[YOUR OBJECTIVE] A single figure is expected: how many lines of the data that follows contain the word "glutamate".

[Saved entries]
____
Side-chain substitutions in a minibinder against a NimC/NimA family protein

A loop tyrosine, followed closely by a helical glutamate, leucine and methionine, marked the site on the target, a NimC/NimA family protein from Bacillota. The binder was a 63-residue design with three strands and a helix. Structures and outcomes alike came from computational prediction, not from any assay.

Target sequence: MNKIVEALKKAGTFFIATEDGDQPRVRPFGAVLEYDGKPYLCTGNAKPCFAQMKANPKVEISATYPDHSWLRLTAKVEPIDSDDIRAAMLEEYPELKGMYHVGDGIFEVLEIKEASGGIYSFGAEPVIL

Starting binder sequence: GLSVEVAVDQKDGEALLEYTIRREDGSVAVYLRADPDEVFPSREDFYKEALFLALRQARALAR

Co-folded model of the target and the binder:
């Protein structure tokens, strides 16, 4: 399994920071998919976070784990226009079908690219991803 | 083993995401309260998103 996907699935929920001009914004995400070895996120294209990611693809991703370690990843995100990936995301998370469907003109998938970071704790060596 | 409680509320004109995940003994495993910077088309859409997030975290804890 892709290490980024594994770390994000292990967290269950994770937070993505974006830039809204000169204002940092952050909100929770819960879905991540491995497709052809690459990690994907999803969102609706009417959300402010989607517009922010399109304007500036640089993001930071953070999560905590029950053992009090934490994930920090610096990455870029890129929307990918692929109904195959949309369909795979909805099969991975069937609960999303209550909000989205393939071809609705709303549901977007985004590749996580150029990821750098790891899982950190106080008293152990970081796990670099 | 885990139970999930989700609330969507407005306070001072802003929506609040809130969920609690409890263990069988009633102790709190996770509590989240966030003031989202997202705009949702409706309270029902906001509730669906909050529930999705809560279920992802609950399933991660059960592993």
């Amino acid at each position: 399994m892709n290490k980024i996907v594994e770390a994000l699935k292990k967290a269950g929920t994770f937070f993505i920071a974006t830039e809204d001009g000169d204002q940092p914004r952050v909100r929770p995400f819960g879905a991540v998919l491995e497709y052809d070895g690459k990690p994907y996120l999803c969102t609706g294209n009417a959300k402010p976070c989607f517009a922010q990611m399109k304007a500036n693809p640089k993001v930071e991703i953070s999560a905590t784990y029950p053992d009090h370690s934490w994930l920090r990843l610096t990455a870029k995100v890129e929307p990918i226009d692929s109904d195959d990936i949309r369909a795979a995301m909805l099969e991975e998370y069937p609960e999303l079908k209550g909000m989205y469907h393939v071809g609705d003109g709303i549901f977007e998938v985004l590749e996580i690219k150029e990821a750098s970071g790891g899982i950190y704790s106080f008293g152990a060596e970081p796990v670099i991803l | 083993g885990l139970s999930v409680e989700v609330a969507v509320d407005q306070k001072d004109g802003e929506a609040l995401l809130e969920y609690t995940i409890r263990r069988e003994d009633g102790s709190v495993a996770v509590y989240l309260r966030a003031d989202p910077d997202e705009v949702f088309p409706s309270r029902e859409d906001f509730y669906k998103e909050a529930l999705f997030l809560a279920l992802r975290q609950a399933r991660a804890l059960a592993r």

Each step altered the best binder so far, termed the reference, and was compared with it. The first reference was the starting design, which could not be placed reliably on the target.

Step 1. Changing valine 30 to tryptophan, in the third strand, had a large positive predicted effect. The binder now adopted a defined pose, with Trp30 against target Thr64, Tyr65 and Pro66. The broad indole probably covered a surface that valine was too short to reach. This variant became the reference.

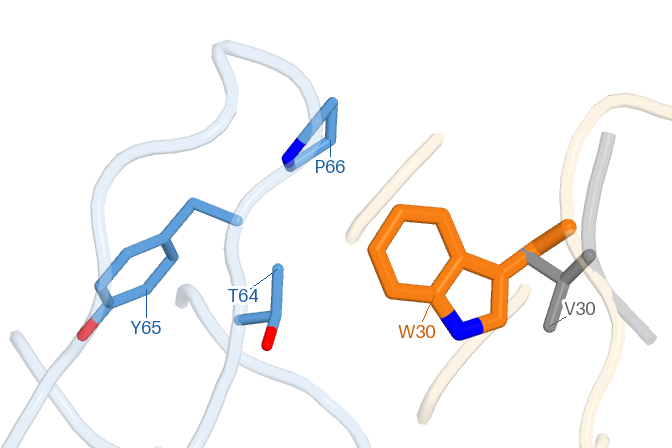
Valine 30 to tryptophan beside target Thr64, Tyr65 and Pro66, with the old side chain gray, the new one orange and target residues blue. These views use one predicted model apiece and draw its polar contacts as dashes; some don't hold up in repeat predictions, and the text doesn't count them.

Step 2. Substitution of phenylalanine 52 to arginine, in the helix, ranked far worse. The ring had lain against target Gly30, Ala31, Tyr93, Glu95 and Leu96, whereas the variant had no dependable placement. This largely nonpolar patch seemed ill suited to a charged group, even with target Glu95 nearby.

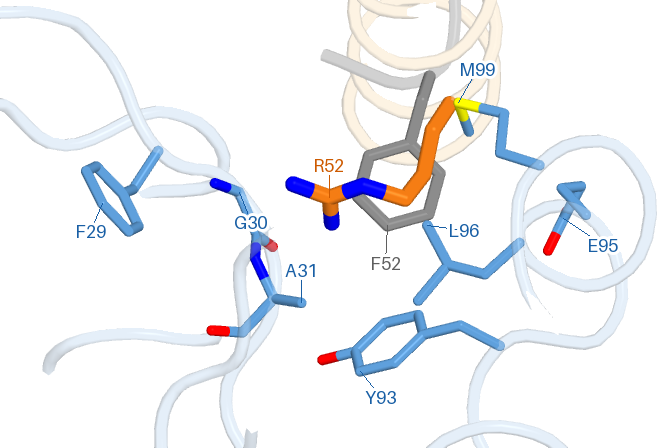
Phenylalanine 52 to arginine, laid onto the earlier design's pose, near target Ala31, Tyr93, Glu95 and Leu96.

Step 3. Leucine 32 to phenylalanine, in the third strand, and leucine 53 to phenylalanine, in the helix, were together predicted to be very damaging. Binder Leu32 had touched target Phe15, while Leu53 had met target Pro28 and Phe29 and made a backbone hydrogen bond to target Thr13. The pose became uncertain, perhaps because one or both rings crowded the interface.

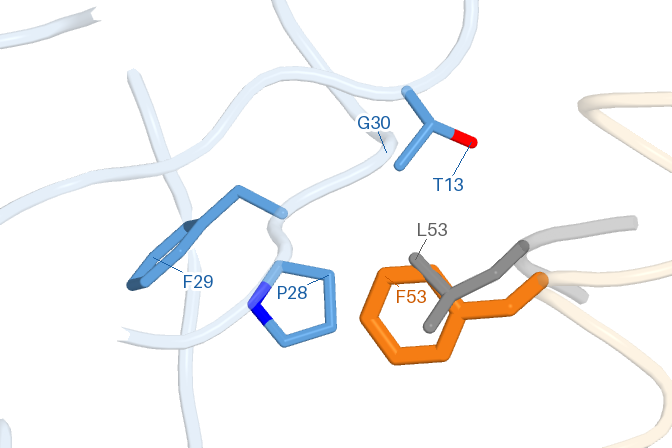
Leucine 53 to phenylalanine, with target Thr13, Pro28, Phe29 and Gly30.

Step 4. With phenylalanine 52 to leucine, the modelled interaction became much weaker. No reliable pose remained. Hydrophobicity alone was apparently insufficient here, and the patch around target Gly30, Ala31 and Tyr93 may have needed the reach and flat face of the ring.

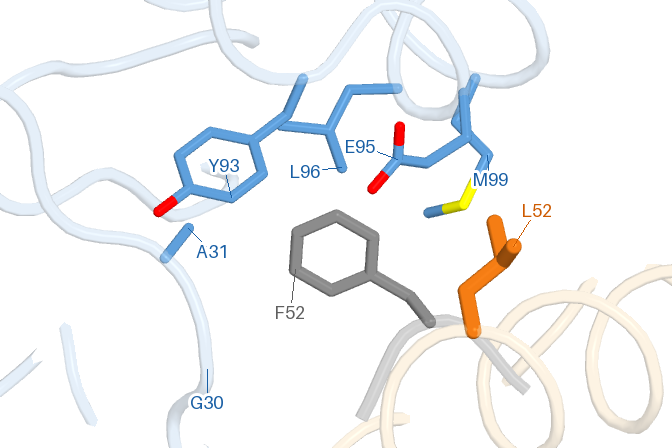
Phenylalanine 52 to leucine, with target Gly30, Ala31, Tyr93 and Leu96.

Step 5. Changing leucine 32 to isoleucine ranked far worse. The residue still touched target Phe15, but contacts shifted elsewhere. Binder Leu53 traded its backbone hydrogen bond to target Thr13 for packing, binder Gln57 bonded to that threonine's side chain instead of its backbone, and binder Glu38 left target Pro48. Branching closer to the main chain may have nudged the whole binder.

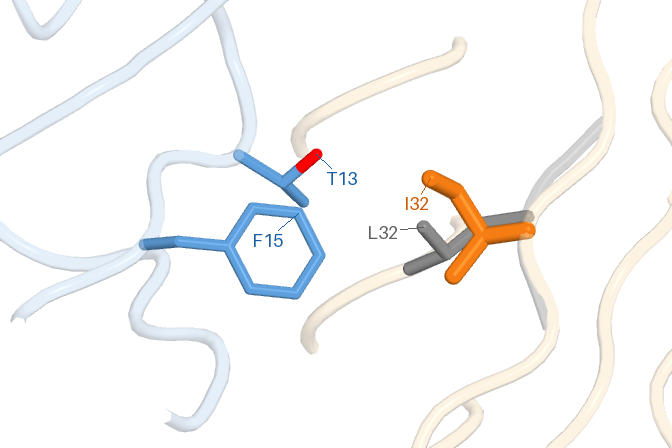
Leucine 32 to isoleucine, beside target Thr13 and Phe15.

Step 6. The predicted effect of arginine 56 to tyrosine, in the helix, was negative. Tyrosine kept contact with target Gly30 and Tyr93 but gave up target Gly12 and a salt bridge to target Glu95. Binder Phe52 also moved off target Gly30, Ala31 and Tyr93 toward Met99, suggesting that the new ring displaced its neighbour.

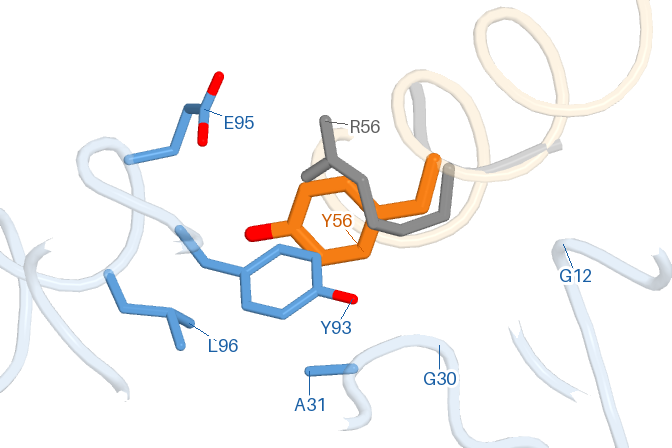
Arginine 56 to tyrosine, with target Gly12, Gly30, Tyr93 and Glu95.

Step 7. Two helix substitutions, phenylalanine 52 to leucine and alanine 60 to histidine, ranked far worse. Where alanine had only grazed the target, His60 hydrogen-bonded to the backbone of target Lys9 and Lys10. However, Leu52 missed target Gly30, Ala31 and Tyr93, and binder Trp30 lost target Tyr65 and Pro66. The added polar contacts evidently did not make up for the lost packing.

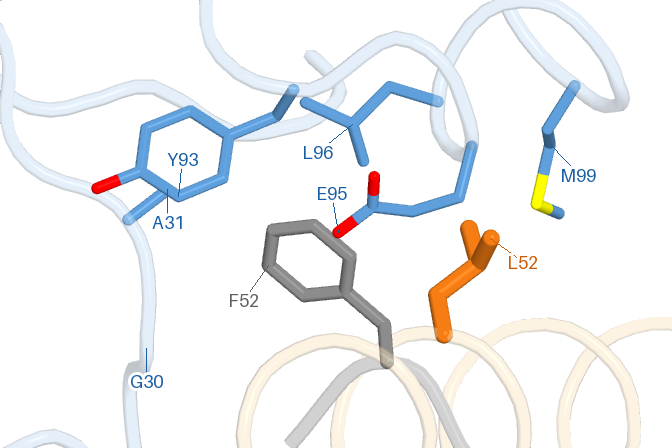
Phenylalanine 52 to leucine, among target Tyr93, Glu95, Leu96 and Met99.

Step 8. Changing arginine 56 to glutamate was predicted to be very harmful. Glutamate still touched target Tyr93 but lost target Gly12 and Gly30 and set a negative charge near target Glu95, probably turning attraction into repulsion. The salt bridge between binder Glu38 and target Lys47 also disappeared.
____
[SOLUTION TO THE EXERCISE] 2